The proportion of the population with access to electricity in Botswana is steadily increasing.
An assessment of the percentage of people with access to electricity in Botswana shows that the country is doing well above the sub-Saharan Africa average, steadily increasing over the last few decades.
In 2000, around 22% of Botswana’s population had access; this has increased to 39.9% in 2005, 45.4% in 2010, and 53.1% in 2015 to 64.85% in 2020.
Access to energy is considered to be essential to strengthening economies and food production. However, the International Energy Agency (IEA) says the Covid-19 pandemic might dent gains countries have made to alleviate energy poverty and expand access.
“Shifting government priorities, supply-chain disruptions and social distancing measures have slowed access programmes and hindered activities in the decentralised energy access area,” says the IEA adding that mobilising development finance institutions and donors is critical to ensuring that energy access progress continues.
Sustainable Development Goal (SDG) 7 is one of 17 Sustainable Development Goals established by the United Nations General Assembly in 2015 which aims to “ensure access to affordable, reliable, sustainable and modern energy for all”.
While there is no universal definition of what ‘access to electricity’ means, the IEA definition entails more than just the delivery of electricity to the household.

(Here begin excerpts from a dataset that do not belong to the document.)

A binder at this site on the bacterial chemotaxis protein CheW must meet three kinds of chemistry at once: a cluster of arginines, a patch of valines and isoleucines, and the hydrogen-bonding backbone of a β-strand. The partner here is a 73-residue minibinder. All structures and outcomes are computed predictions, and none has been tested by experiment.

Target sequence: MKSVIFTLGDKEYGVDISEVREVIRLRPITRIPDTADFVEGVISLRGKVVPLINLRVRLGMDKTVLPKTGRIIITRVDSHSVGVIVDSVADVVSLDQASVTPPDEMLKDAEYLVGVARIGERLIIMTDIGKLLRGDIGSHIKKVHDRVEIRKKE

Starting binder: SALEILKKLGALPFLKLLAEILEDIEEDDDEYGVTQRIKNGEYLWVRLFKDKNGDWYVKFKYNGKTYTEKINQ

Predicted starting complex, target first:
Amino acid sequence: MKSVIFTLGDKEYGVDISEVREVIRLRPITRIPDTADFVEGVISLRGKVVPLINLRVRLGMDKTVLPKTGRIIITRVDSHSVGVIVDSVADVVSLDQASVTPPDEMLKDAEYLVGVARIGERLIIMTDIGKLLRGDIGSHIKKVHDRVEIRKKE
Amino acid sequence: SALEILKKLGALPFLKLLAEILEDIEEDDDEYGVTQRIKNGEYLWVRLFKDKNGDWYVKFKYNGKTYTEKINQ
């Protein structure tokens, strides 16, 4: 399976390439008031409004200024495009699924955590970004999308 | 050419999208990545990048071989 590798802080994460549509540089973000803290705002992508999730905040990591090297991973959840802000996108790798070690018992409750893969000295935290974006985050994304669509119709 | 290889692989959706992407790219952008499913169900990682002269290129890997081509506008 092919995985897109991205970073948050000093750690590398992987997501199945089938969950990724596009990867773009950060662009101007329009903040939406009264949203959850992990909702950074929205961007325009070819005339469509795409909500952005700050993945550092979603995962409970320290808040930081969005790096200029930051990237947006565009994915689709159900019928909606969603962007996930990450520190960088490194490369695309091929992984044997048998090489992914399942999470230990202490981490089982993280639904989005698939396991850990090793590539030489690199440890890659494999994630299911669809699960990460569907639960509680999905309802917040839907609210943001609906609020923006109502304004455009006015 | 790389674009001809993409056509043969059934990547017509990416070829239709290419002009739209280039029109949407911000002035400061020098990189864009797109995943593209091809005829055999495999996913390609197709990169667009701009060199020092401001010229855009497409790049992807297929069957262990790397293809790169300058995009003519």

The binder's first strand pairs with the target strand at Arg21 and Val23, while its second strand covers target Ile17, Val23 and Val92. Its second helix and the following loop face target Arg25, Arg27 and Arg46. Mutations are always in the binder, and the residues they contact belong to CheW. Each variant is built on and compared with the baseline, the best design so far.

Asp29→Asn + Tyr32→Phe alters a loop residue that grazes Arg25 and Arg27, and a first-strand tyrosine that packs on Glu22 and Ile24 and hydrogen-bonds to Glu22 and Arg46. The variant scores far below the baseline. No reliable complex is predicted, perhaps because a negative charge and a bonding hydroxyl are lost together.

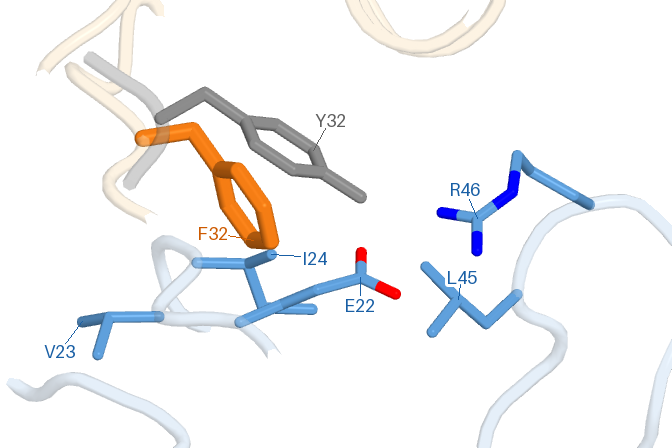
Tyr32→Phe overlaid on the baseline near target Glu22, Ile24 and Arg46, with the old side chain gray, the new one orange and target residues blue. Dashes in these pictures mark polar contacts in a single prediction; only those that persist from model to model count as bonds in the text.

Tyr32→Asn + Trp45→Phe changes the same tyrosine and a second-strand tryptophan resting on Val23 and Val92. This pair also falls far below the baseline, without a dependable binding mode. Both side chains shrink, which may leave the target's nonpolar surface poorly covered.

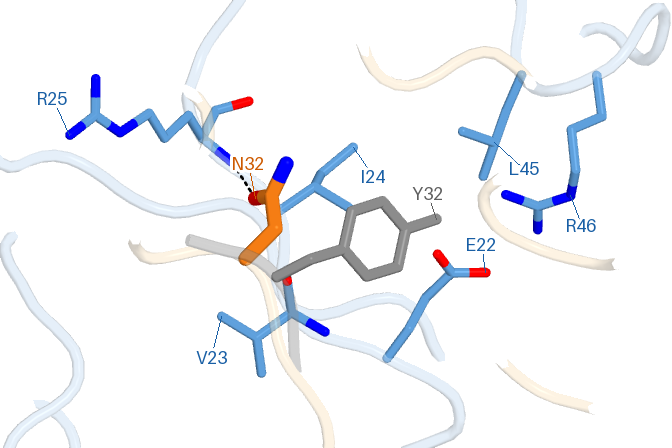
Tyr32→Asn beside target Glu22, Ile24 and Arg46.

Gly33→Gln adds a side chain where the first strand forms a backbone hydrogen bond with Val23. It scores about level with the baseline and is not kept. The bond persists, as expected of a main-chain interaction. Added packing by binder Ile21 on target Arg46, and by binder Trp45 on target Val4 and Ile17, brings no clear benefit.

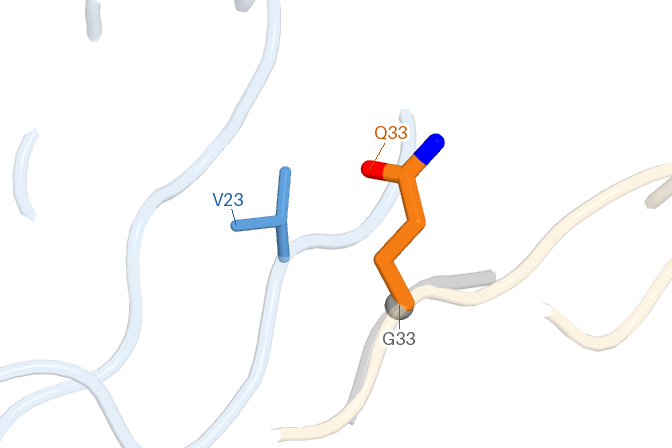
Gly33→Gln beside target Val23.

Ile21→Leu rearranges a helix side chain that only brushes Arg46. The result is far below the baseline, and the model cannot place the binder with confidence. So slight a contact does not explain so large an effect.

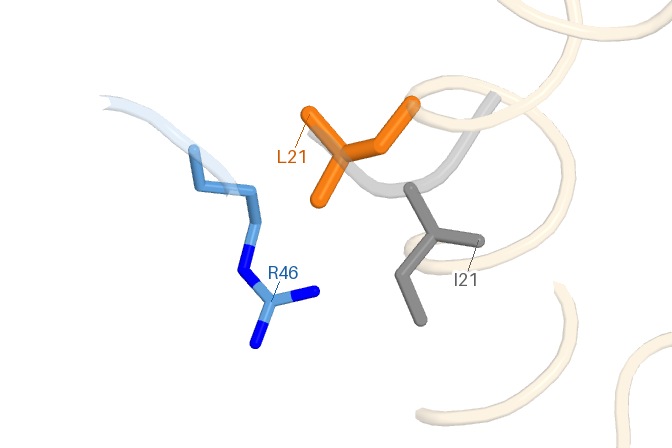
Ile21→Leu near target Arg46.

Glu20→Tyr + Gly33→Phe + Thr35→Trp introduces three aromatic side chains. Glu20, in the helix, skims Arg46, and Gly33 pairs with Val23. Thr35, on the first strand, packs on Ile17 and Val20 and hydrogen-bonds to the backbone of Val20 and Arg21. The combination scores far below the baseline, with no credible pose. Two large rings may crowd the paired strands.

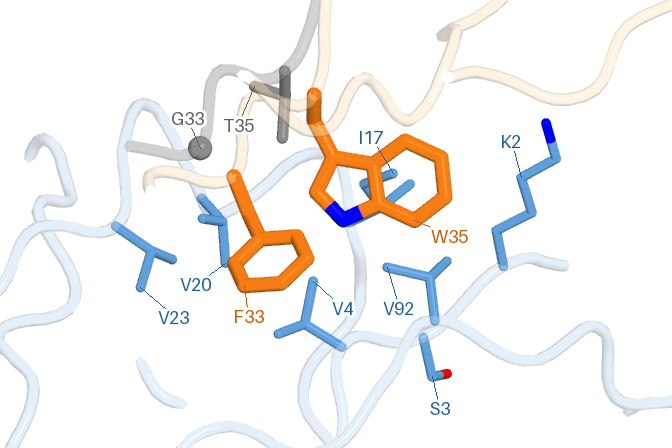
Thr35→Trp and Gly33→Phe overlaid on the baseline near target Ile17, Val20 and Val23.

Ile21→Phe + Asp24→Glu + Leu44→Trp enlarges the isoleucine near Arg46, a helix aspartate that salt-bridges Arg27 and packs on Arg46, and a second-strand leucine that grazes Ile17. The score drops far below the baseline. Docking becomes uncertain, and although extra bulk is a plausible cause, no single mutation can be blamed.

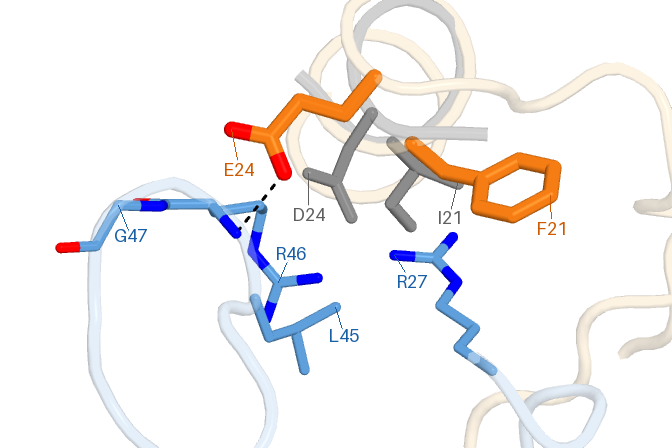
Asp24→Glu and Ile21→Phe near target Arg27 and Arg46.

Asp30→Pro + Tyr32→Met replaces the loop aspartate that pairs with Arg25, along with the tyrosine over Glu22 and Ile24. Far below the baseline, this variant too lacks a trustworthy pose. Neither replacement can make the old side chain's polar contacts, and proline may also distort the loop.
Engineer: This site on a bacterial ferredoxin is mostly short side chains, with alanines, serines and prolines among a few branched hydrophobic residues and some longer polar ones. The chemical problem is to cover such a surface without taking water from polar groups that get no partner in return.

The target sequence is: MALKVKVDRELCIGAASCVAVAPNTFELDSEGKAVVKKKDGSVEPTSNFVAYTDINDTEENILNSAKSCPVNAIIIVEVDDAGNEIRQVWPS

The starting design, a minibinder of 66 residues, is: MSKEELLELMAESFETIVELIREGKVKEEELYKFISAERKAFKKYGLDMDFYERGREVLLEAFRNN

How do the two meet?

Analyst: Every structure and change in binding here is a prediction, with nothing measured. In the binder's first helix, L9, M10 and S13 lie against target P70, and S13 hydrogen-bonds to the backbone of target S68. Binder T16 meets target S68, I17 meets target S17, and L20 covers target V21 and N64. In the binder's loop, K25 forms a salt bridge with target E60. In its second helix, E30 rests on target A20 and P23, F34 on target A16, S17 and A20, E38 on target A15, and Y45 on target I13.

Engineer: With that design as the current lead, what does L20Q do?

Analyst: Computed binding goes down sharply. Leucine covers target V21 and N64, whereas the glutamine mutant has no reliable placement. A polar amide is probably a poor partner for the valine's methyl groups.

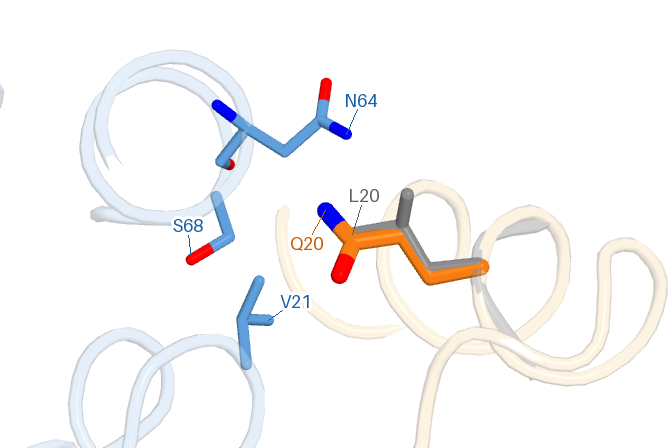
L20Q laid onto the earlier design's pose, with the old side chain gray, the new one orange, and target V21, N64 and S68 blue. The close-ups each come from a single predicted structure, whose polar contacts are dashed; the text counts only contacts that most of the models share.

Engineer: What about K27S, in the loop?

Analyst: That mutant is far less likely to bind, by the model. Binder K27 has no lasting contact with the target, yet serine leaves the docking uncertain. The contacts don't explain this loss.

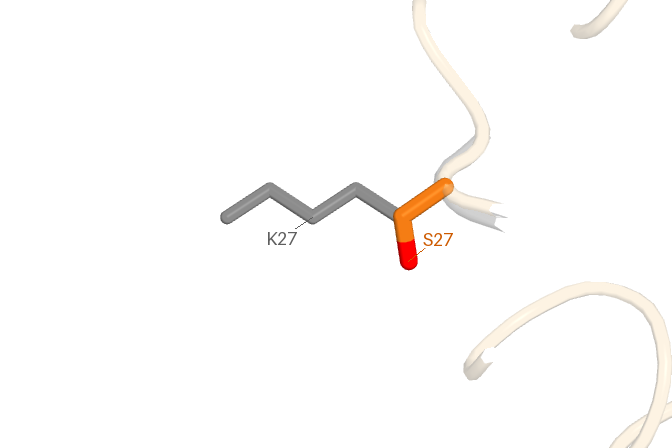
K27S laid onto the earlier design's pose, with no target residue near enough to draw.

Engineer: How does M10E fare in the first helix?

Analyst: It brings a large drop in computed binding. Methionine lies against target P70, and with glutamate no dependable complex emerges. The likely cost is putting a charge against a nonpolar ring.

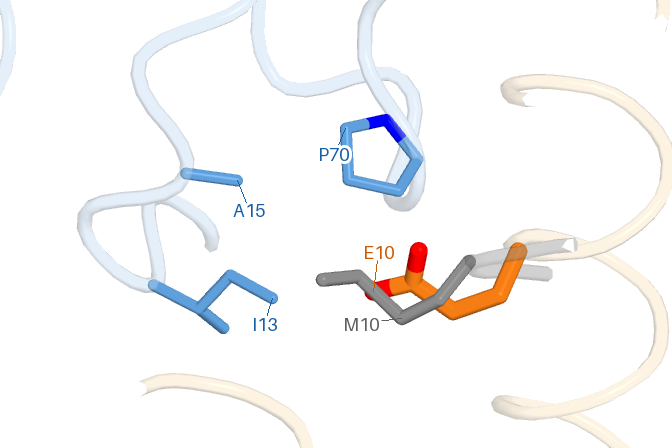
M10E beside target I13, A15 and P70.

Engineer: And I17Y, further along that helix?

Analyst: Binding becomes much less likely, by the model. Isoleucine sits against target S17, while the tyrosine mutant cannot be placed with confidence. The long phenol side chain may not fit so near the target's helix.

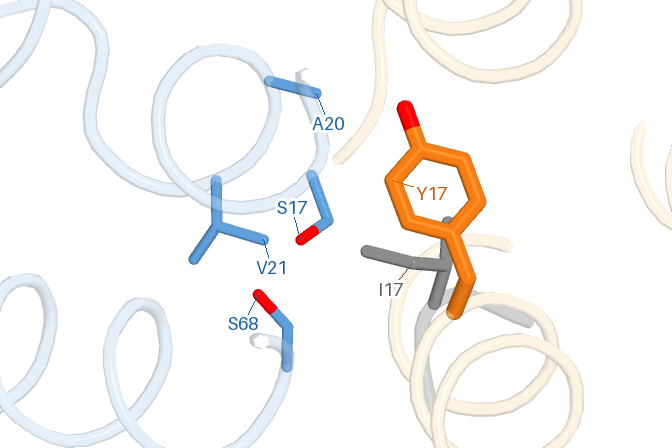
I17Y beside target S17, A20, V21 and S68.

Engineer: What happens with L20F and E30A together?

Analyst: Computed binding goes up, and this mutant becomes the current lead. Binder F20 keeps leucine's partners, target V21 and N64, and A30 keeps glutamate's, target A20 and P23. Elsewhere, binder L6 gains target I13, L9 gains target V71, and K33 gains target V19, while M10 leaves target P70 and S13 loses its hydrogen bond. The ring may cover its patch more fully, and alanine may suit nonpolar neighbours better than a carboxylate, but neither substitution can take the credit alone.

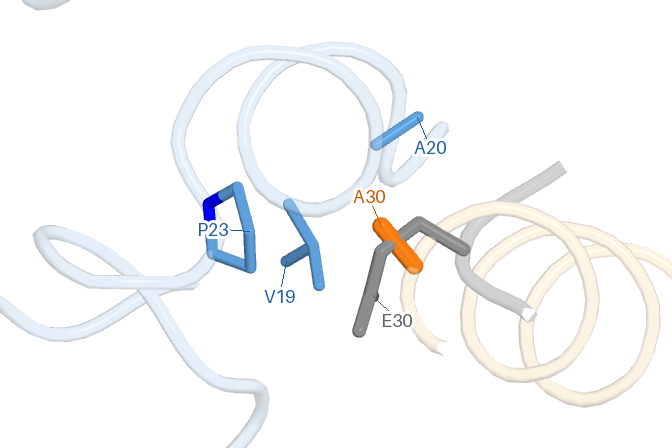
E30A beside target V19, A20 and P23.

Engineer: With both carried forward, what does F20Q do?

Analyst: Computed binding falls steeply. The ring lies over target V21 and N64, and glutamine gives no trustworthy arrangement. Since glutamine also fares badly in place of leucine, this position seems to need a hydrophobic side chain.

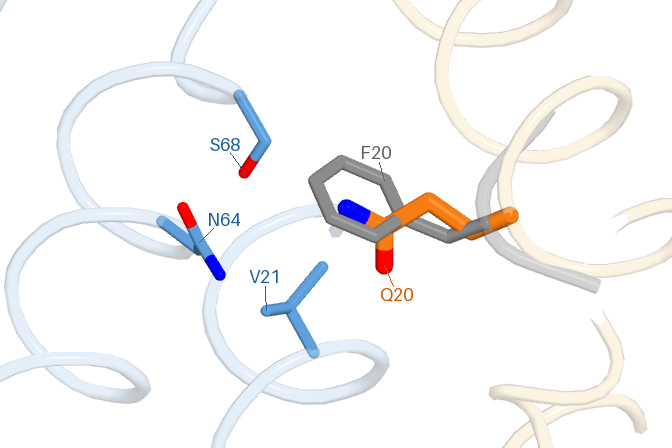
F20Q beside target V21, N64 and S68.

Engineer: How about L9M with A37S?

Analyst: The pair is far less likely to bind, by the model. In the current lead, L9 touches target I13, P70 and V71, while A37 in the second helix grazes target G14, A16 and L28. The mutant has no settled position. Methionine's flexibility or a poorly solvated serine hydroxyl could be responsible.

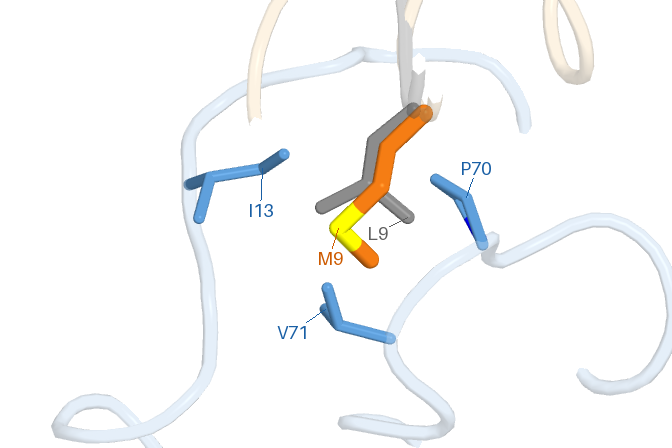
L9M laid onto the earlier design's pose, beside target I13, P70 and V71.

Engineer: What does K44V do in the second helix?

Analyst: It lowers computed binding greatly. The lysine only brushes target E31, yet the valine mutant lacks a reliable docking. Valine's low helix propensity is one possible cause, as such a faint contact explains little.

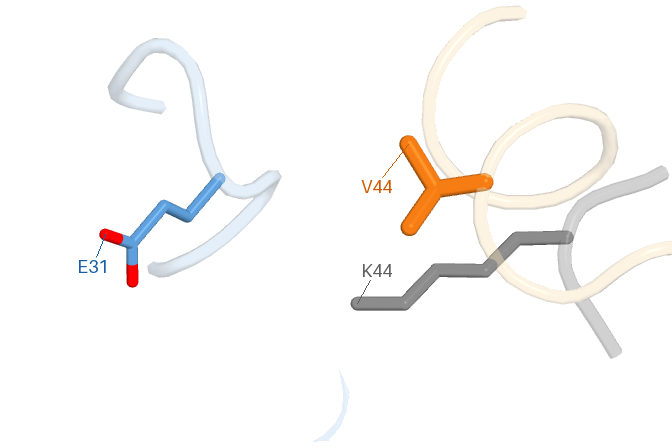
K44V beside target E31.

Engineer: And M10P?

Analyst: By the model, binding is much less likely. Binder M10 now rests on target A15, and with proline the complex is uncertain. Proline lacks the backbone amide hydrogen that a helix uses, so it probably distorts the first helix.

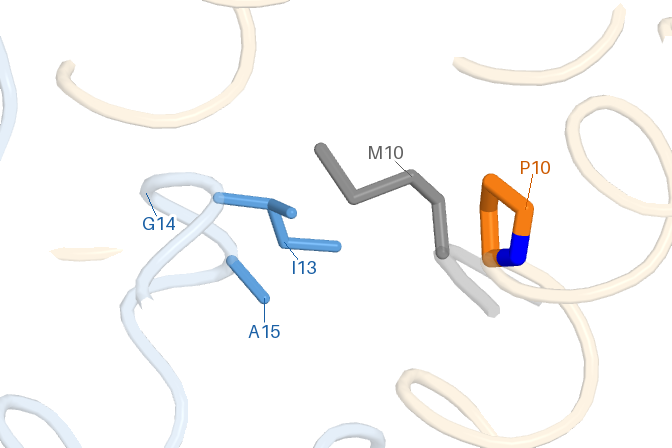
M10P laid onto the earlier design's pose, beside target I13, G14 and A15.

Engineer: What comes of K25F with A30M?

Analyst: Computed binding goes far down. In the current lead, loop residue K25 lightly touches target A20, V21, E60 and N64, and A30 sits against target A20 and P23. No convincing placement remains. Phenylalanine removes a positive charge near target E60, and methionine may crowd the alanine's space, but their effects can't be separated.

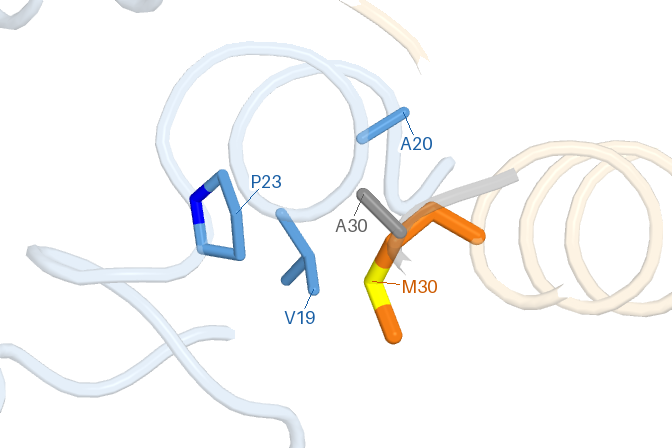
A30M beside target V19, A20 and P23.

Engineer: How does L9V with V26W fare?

It also requires households to meet a specified minimum level of electricity, which is set based on whether the household is rural or urban, and which increases with time. For rural households, this minimum threshold is 250 kilowatt-hours (kWh) per year and for an urban household it is 500 kWh per year.
Statistics show that 67% of the developing world still goes without household electricity. Sustainable Energy for All (SEforALL) research shows that investment for better electricity access falls far short of the spending needed to deliver universal access by 2030.